Asthma Triggers

Asthma symptoms can be triggered by several factors, including:

Medications — Some patients may have an asthma attack after taking certain drugs. Aspirin and other nonsteroidal anti-inflammatory drugs (NSAIDs), such as ibuprofen, and beta-blockers, which are used to treat heart disease, high blood pressure, migraine headaches, and glaucoma, can trigger an asthma attack. Consult your physician before taking any of these medications.

Reflux disease — In patients with gastroesophageal reflux disease (GERD), stomach acid flows up the esophagus, and this can affect patients with asthma. Symptoms of GERD include severe or repeated heartburn, excessive belching, night-time asthma, increased asthma symptoms after meals or exercise, and frequent coughing and hoarseness. Treatment of GERD is often beneficial for asthma patients.

Food — Certain foods and additives can trigger an attack, for example, milk, eggs, peanuts, tree nuts, soy, wheat, fish, and shellfish. If a patient knows that any of these foods might trigger an attack, the best remedy is to avoid them.

Emotional anxiety — Emotional factors cannot trigger asthma attacks on their own, but anxiety and stress can cause fatigue, which can in turn increase symptoms and aggravate an attack. Proper rest and nutrition are essential to combat these triggers.

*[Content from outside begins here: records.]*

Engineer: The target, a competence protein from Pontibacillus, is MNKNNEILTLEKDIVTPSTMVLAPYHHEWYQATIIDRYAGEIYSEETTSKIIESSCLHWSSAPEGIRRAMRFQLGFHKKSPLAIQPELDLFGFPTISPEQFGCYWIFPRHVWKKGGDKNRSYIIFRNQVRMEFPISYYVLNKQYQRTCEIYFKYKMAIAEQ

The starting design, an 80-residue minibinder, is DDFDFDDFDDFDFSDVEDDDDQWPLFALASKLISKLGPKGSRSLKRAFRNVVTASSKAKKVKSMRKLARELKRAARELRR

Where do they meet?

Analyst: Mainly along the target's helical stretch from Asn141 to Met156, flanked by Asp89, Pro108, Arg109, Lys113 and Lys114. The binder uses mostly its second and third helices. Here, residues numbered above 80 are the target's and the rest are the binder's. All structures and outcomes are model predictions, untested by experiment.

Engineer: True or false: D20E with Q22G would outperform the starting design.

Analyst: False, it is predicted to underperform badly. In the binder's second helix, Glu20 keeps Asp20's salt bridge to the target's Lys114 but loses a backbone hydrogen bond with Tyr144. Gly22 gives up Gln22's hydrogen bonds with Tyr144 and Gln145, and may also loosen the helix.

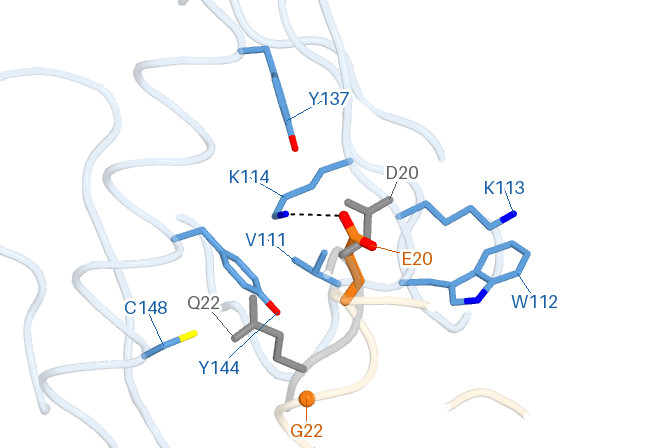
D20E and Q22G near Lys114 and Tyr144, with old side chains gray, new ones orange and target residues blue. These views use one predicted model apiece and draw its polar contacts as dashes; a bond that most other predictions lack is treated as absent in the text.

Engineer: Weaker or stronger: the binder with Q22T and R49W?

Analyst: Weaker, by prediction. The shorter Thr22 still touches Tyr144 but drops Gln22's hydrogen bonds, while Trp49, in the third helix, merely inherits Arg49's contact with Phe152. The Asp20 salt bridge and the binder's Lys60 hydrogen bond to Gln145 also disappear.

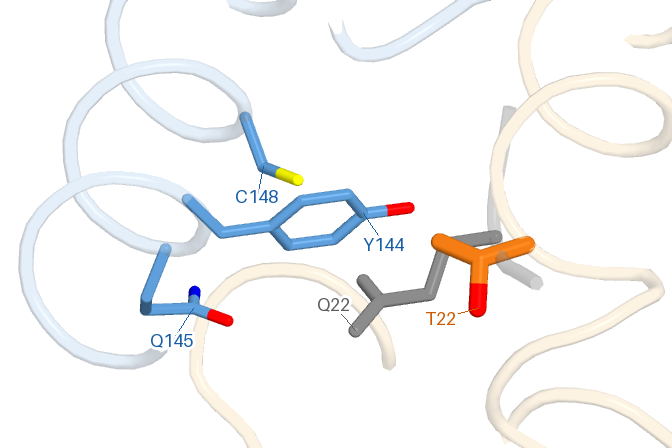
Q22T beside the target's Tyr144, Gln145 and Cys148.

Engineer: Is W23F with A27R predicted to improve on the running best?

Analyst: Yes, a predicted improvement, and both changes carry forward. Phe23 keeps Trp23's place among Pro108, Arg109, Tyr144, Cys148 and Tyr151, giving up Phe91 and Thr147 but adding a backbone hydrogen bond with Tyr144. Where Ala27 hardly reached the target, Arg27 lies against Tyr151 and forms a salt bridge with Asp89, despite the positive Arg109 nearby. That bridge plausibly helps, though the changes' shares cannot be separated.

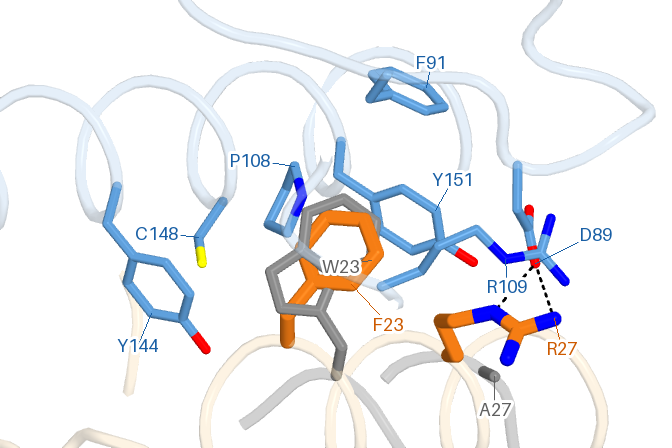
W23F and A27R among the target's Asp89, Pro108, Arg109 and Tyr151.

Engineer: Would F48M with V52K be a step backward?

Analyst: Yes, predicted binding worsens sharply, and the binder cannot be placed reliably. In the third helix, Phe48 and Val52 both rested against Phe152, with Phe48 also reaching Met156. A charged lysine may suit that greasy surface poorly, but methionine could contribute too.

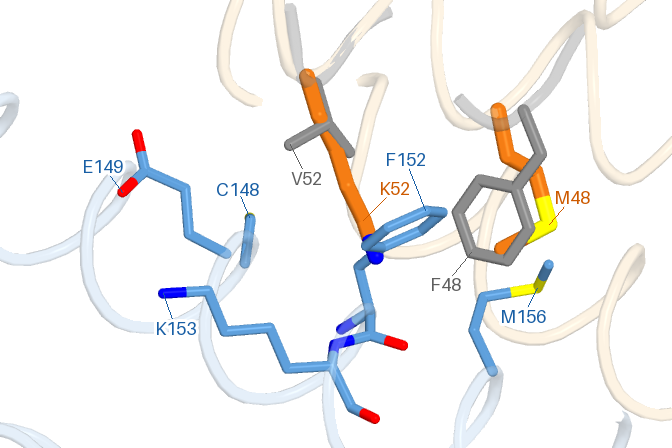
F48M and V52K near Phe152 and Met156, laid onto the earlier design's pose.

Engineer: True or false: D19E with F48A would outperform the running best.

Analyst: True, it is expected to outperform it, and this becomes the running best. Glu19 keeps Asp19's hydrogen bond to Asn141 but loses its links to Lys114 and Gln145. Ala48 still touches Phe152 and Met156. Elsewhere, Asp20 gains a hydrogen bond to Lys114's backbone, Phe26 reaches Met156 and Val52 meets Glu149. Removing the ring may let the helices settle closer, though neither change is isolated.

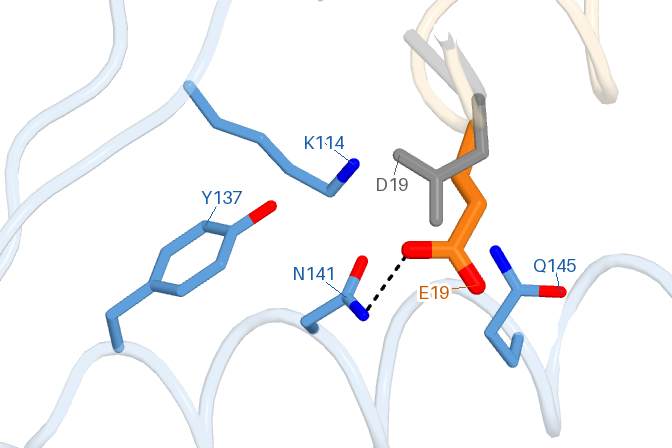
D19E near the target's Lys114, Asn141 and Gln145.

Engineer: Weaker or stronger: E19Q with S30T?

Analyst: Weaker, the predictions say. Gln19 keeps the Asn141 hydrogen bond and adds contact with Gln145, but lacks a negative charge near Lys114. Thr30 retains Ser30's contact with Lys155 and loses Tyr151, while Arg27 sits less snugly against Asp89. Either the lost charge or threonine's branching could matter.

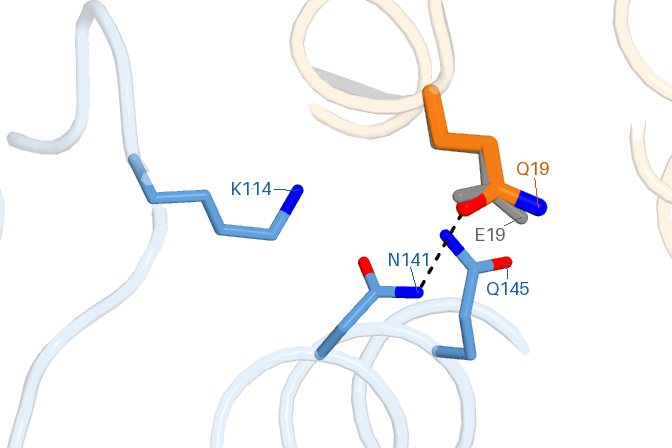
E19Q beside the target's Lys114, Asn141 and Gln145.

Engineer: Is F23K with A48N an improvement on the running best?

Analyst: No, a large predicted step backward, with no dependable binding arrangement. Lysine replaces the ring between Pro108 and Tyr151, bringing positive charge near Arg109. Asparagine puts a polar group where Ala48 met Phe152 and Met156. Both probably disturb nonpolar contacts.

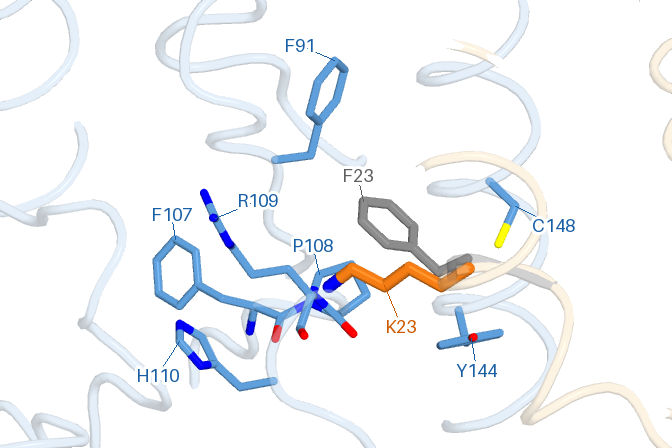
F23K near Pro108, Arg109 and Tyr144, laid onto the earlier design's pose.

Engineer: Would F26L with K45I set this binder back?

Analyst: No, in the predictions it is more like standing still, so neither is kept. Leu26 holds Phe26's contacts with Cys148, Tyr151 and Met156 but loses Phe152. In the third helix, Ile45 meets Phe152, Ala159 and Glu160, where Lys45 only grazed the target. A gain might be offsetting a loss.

Animal dander — Animal dander is made up of dead skin cells that are constantly shed. Dogs, cats, hamsters, gerbils, mice, and birds ail produce dander that can trigger asthma symptoms. General cleanliness and a competent HEPA type air cleaner can control the frequency and severity of asthma symptoms when a person is in contact with animals. Exercise -Strenuous exercise can sometimes trigger attacks. Mouth breathing, exercising in cold, dry air, or prolonged, strenuous, activities such as running can increase the likelihood of exercise-induced asthma (EIA).